[RECORDS PROVIDED]
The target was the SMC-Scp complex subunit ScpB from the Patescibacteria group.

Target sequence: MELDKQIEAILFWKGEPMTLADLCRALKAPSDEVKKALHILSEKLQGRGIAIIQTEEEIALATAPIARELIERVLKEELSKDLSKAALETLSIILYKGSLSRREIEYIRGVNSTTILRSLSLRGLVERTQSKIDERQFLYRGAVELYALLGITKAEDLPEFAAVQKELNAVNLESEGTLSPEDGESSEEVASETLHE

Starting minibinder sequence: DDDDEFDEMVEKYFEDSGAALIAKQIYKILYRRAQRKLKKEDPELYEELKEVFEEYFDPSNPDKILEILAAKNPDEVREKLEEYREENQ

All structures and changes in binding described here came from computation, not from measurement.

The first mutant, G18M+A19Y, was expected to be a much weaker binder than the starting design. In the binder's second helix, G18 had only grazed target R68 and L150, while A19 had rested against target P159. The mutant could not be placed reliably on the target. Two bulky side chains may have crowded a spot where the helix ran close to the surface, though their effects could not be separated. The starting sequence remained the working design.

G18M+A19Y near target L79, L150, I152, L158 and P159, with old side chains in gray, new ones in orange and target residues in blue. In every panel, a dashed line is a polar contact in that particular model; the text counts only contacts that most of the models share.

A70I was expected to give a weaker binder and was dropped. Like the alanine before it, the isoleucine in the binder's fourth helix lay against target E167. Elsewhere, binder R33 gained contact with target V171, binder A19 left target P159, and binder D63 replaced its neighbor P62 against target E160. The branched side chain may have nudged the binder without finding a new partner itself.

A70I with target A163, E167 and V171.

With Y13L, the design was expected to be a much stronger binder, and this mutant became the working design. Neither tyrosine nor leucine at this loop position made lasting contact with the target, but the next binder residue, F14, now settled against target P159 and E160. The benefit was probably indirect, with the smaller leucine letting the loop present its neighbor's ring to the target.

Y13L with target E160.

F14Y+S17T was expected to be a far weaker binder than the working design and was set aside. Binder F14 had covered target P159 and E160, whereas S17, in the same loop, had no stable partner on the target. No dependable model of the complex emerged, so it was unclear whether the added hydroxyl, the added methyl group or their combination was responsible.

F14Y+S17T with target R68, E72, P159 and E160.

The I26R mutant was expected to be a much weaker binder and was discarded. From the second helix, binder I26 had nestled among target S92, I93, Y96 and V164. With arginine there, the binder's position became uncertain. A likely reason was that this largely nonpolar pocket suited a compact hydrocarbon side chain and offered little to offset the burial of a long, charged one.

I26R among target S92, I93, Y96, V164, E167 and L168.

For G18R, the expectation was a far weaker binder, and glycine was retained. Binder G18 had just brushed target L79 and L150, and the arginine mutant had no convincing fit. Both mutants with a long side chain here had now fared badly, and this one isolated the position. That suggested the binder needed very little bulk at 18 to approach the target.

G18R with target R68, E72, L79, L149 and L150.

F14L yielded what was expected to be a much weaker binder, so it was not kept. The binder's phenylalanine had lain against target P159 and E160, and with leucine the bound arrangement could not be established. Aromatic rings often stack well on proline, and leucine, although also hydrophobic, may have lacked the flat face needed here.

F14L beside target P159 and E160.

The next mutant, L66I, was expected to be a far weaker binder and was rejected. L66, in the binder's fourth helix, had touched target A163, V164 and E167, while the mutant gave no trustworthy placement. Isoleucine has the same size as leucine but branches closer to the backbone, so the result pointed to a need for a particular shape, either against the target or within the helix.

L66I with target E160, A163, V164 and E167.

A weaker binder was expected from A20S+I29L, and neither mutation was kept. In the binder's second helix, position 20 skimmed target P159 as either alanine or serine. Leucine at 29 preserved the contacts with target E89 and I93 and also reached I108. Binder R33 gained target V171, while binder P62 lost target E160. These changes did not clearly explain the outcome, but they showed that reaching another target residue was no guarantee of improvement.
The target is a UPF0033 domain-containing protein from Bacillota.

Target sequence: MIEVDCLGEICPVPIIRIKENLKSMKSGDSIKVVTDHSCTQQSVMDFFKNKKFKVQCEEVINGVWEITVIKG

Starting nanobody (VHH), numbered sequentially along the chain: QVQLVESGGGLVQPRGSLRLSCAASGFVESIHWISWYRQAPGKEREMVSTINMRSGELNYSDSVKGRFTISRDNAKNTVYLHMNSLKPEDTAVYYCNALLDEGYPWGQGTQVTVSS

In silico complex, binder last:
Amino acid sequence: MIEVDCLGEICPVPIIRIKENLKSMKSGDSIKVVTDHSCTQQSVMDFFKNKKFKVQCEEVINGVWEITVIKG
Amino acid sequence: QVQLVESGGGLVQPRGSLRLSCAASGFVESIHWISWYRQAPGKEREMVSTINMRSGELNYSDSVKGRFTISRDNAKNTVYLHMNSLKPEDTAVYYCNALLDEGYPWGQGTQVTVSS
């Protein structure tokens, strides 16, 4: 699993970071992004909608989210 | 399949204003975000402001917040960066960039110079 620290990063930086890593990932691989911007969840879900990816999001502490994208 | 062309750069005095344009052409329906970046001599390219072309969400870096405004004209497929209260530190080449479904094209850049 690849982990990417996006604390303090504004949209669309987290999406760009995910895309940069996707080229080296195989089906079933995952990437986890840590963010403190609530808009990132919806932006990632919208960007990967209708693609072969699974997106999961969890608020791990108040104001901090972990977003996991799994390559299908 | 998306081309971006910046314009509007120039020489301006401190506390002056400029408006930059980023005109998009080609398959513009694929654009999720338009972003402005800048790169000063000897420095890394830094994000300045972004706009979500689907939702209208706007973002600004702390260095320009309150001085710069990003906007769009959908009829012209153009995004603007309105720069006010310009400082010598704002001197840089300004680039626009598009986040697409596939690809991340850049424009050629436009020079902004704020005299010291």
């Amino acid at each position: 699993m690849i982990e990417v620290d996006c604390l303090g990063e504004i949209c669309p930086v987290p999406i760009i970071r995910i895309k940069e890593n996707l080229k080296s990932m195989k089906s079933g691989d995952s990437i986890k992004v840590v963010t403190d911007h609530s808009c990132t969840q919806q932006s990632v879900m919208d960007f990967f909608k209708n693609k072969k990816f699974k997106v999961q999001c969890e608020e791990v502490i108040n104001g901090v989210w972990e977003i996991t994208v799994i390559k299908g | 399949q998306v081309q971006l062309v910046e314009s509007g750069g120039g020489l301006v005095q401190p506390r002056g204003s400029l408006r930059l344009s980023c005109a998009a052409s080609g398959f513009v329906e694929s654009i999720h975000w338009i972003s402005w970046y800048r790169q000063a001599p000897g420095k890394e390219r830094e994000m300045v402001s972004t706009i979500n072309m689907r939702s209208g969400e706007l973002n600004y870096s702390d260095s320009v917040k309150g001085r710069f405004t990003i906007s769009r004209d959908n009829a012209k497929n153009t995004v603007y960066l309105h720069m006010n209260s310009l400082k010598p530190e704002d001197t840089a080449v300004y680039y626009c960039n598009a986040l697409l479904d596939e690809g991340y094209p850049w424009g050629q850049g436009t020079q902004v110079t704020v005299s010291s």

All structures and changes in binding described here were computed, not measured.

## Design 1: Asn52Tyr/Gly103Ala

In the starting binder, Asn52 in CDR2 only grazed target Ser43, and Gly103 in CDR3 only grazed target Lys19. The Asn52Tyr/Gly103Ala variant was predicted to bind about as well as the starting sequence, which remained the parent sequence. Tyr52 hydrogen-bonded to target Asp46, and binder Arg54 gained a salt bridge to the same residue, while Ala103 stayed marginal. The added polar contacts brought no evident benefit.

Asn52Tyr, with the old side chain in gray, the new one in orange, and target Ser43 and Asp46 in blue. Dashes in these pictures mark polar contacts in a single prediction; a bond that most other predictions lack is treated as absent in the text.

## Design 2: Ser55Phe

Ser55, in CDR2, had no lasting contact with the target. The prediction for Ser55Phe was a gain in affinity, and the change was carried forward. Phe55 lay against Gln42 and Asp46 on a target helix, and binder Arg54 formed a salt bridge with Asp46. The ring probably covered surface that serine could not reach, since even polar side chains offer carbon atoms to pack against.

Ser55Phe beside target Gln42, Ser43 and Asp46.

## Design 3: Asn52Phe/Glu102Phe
[/RECORDS PROVIDED]
## WORK ITEM
What you return must be the lines above that run from the line with "A70I was expected" to the line with "F14Y+S17T with target", inclusive, each copied exactly.

## RESULT OF THIS EXERCISE
A70I was expected to give a weaker binder and was dropped. Like the alanine before it, the isoleucine in the binder's fourth helix lay against target E167. Elsewhere, binder R33 gained contact with target V171, binder A19 left target P159, and binder D63 replaced its neighbor P62 against target E160. The branched side chain may have nudged the binder without finding a new partner itself.

A70I with target A163, E167 and V171.

With Y13L, the design was expected to be a much stronger binder, and this mutant became the working design. Neither tyrosine nor leucine at this loop position made lasting contact with the target, but the next binder residue, F14, now settled against target P159 and E160. The benefit was probably indirect, with the smaller leucine letting the loop present its neighbor's ring to the target.

Y13L with target E160.

F14Y+S17T was expected to be a far weaker binder than the working design and was set aside. Binder F14 had covered target P159 and E160, whereas S17, in the same loop, had no stable partner on the target. No dependable model of the complex emerged, so it was unclear whether the added hydroxyl, the added methyl group or their combination was responsible.

F14Y+S17T with target R68, E72, P159 and E160.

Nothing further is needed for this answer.